Global Demand for Chinese Goods Sinks, Chinese Leaders ‘Caught Off Guard by Sharpness of Downturn’

Saturday, May 9, 2015
By Paul Martin

by Wolf Richter
WolfStreet.com
May 8, 2015

When the Reserve Bank of Australia cut its cash rate target to a record low of 2.0% this week, it specifically blamed the slowdown in China. It is the key market for Australia’s most important exports, such as iron ore, whose price has plunged due to slowing demand in China, dragged down by a number of factors, including weak exports of manufactured goods to slowing economies around the globe.

Trade moves in wobbly circles.

So today, China’s General Administration of Customs announced that imports had plunged 16.2% in April from a year ago, after they’d already plunged 12.7% in March (hence the fretting by the Reserve Bank of Australia). And exports dropped 6.4% from a year ago, after they’d plummeted 14.6% in March.
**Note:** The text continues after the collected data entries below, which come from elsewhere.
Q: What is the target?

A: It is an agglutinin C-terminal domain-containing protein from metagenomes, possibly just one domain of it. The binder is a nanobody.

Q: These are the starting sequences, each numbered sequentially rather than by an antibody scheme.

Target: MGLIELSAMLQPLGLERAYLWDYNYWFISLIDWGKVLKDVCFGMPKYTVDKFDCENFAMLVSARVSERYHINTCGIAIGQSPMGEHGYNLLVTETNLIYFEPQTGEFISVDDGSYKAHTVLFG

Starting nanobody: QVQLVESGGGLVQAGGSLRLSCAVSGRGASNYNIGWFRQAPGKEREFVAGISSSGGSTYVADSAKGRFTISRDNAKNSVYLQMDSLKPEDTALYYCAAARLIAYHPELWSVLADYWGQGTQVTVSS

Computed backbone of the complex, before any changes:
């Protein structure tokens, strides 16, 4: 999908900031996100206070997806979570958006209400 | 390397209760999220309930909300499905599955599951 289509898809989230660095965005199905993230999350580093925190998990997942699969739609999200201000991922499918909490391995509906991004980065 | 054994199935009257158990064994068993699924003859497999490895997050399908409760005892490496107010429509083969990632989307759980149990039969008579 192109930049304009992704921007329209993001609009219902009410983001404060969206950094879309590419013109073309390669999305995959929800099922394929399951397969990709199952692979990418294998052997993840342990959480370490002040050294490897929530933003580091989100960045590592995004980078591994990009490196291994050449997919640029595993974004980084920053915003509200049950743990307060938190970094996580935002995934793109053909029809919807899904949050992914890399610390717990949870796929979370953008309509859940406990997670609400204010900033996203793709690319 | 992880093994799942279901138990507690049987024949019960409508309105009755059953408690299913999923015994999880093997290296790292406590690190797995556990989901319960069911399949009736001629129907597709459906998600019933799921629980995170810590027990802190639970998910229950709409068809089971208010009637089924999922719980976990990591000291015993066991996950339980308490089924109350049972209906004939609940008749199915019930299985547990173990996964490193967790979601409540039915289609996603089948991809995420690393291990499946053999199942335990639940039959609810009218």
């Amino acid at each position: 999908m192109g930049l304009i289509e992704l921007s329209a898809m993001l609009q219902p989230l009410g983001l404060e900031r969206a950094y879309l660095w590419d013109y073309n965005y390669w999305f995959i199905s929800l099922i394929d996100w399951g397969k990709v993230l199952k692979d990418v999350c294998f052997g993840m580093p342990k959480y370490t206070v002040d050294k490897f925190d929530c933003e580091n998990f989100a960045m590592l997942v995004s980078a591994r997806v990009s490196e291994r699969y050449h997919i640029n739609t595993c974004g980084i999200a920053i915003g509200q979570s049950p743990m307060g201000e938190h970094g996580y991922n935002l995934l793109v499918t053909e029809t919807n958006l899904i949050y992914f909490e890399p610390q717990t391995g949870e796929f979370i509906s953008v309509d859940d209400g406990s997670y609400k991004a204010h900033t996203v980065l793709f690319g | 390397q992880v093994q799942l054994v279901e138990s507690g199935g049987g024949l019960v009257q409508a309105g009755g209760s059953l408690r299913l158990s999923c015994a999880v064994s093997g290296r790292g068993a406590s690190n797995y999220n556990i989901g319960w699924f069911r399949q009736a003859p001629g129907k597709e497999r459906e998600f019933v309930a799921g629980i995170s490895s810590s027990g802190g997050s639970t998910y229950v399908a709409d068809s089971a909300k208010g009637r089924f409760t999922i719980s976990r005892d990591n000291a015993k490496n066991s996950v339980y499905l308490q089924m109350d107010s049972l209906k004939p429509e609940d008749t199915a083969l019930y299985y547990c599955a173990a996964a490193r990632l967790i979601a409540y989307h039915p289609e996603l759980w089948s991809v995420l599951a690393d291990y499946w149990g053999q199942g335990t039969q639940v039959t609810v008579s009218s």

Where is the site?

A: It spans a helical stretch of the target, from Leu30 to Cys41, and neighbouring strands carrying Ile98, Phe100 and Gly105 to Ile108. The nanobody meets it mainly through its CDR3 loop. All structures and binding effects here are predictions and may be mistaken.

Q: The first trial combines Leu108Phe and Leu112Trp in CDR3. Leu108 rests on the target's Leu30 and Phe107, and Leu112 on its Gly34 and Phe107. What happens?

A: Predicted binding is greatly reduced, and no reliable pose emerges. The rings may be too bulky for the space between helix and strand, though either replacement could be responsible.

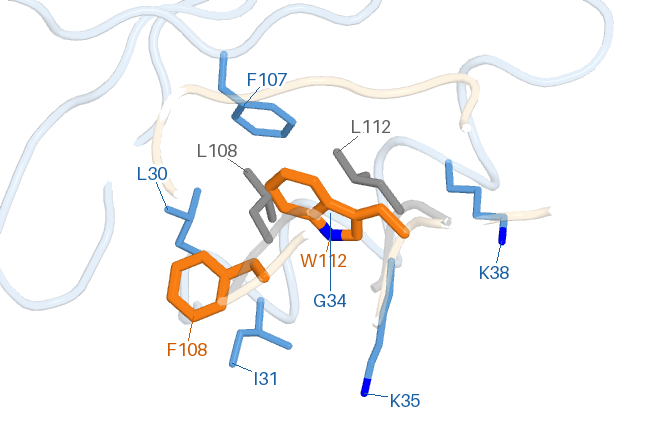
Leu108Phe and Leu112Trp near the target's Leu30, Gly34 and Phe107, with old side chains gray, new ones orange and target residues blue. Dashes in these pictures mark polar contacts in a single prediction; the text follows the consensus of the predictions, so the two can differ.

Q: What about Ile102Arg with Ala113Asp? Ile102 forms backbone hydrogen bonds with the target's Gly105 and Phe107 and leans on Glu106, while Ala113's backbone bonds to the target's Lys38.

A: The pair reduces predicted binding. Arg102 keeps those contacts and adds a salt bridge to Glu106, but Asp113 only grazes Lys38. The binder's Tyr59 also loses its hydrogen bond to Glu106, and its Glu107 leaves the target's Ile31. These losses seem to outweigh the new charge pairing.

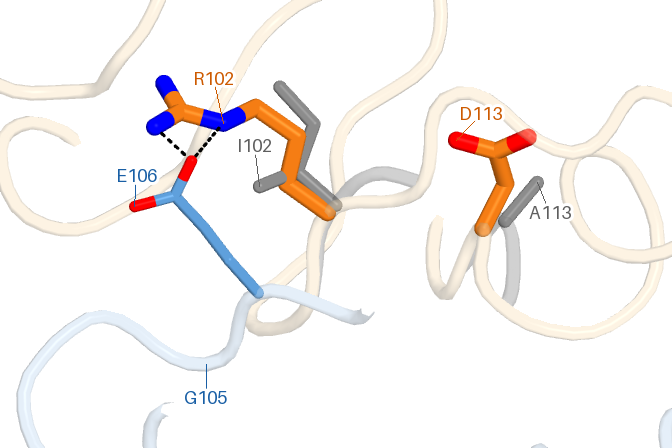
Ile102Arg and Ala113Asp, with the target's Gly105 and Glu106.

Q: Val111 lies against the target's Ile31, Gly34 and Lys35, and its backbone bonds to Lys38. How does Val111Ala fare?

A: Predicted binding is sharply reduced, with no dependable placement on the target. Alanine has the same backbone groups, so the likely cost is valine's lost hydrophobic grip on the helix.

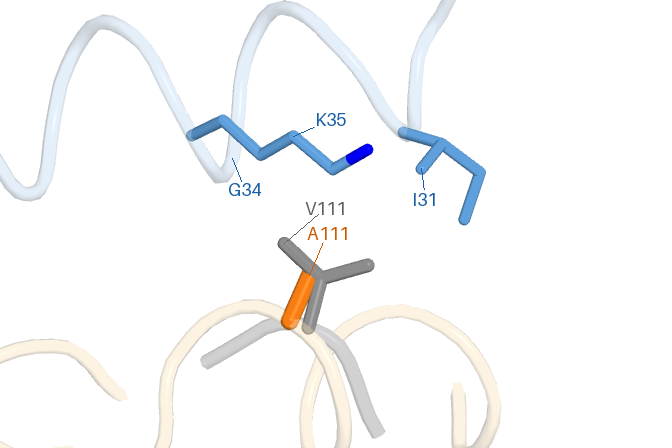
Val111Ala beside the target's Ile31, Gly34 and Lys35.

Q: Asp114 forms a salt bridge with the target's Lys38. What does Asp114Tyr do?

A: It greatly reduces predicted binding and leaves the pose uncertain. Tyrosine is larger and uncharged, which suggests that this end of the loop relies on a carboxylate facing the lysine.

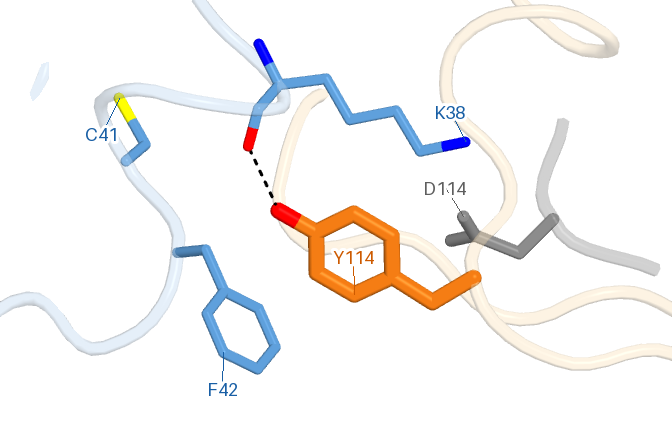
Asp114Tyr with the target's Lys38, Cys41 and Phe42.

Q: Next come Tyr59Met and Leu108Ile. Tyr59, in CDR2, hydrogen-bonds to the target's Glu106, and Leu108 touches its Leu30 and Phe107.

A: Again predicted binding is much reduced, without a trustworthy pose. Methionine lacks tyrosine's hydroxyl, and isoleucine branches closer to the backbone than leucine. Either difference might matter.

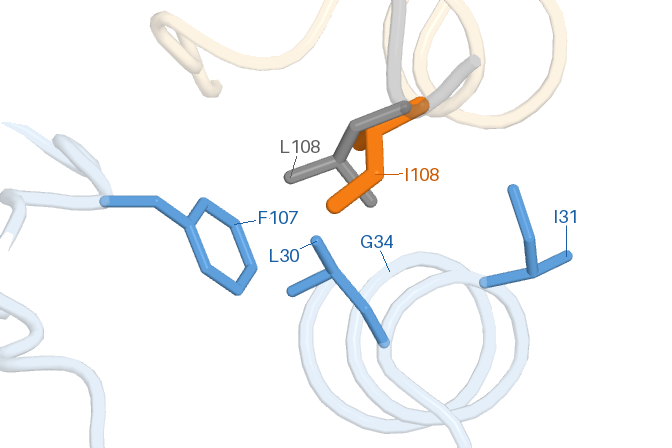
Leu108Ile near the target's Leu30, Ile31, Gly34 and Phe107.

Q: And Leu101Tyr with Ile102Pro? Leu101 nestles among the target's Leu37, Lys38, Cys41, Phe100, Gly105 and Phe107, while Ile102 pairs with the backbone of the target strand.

Analysts, who apparently never look at the collapsing shipping rates from China to certain parts of the world, had inexplicably expected exports to rise 2.4%. So the drop was “unexpected.”

The morose economic climate was unexpected apparently even at the very top in China: Reuters was told by “policy insiders” that China’s leaders were “caught off guard by the sharpness of the downturn.”

That hasn’t kept the Chinese stock market from soaring 75% over the past six months, despite the 5% swoon this week, the worst weekly loss in five years.